■ **REQUIRED WORK**: Through the line that contains "In silico complex, binder", return the data below exactly, starting at its first line; leave the rest out.

Collected data entries:
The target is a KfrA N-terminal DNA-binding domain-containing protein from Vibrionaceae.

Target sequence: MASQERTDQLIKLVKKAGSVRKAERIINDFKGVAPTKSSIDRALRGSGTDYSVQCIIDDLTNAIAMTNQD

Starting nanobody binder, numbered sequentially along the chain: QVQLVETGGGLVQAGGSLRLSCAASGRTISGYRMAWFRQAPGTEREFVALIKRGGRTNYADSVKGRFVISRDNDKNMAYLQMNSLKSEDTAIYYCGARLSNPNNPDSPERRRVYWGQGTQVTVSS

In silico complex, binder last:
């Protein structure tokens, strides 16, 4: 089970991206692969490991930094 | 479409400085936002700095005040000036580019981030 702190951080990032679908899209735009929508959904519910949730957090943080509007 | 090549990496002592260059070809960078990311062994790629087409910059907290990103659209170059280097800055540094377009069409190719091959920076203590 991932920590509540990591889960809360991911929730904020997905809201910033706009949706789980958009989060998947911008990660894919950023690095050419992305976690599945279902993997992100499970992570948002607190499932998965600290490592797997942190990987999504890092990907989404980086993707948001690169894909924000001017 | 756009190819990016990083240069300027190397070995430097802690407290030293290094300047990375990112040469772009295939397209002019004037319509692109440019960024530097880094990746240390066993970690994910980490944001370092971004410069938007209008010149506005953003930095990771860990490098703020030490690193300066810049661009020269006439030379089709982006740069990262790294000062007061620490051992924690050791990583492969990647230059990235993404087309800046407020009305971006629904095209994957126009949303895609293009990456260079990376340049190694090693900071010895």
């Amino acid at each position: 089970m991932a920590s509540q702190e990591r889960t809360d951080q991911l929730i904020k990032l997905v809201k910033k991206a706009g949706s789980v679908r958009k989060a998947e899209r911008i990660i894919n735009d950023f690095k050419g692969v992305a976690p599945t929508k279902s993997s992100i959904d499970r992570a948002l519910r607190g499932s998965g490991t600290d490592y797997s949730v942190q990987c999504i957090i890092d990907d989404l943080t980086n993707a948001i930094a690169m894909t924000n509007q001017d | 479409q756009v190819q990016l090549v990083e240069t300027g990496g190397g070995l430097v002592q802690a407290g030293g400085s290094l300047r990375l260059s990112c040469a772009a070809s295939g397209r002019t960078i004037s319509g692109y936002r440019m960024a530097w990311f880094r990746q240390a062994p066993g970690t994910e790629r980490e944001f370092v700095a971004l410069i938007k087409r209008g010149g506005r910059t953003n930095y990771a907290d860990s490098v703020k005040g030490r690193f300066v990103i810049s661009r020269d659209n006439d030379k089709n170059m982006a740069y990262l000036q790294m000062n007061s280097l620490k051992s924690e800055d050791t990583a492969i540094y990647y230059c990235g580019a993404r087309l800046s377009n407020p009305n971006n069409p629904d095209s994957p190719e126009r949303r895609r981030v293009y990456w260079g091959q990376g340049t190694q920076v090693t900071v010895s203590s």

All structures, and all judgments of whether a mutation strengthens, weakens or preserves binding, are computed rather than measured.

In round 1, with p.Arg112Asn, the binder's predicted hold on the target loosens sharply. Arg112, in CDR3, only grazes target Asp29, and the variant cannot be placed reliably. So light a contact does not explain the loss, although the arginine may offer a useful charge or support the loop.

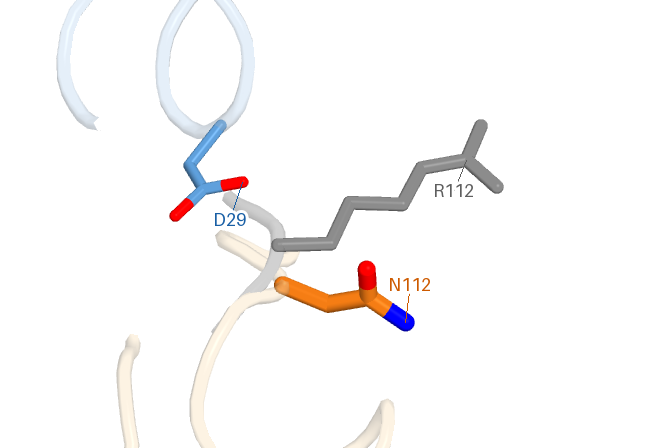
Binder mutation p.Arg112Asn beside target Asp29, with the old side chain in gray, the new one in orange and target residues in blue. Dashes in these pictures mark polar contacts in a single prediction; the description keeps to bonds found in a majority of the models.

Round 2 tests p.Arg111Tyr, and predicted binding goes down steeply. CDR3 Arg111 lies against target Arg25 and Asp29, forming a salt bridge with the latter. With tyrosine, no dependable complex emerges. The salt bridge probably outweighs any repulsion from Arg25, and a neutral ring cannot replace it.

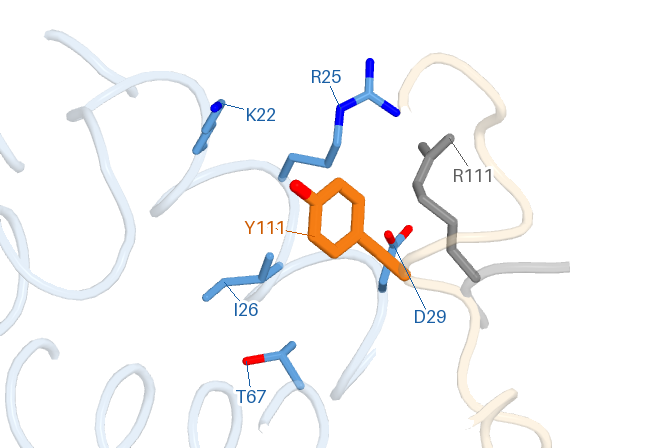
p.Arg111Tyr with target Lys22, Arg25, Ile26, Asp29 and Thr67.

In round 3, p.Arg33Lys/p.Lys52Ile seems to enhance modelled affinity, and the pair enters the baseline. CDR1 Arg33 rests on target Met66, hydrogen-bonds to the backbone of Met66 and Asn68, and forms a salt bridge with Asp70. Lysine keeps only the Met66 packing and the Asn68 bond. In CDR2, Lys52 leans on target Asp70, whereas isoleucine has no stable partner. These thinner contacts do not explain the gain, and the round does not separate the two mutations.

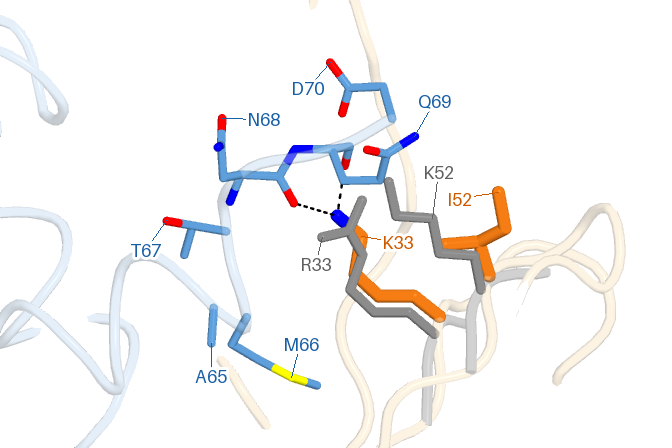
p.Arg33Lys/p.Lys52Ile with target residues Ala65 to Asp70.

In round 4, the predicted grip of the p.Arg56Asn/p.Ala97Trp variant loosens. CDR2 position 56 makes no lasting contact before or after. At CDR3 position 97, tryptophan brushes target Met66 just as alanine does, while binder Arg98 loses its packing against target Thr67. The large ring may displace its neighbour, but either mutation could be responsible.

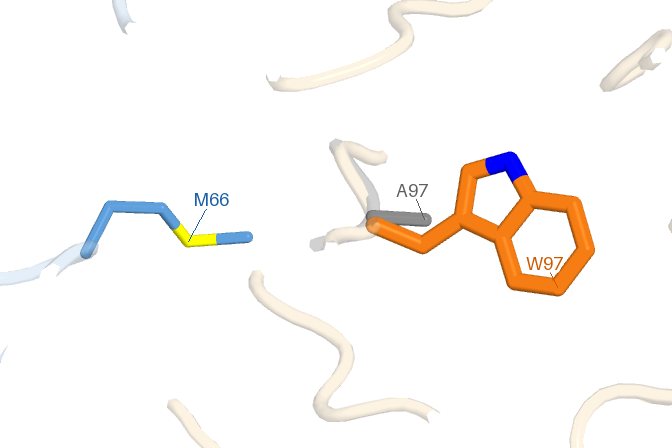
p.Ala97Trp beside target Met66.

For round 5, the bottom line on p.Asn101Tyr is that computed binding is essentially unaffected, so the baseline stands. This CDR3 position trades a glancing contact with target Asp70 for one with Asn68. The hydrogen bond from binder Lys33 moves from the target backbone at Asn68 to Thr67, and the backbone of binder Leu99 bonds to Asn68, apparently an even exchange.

■ **THE ANSWER**:
The target is a KfrA N-terminal DNA-binding domain-containing protein from Vibrionaceae.

Target sequence: MASQERTDQLIKLVKKAGSVRKAERIINDFKGVAPTKSSIDRALRGSGTDYSVQCIIDDLTNAIAMTNQD

Starting nanobody binder, numbered sequentially along the chain: QVQLVETGGGLVQAGGSLRLSCAASGRTISGYRMAWFRQAPGTEREFVALIKRGGRTNYADSVKGRFVISRDNDKNMAYLQMNSLKSEDTAIYYCGARLSNPNNPDSPERRRVYWGQGTQVTVSS

In silico complex, binder last:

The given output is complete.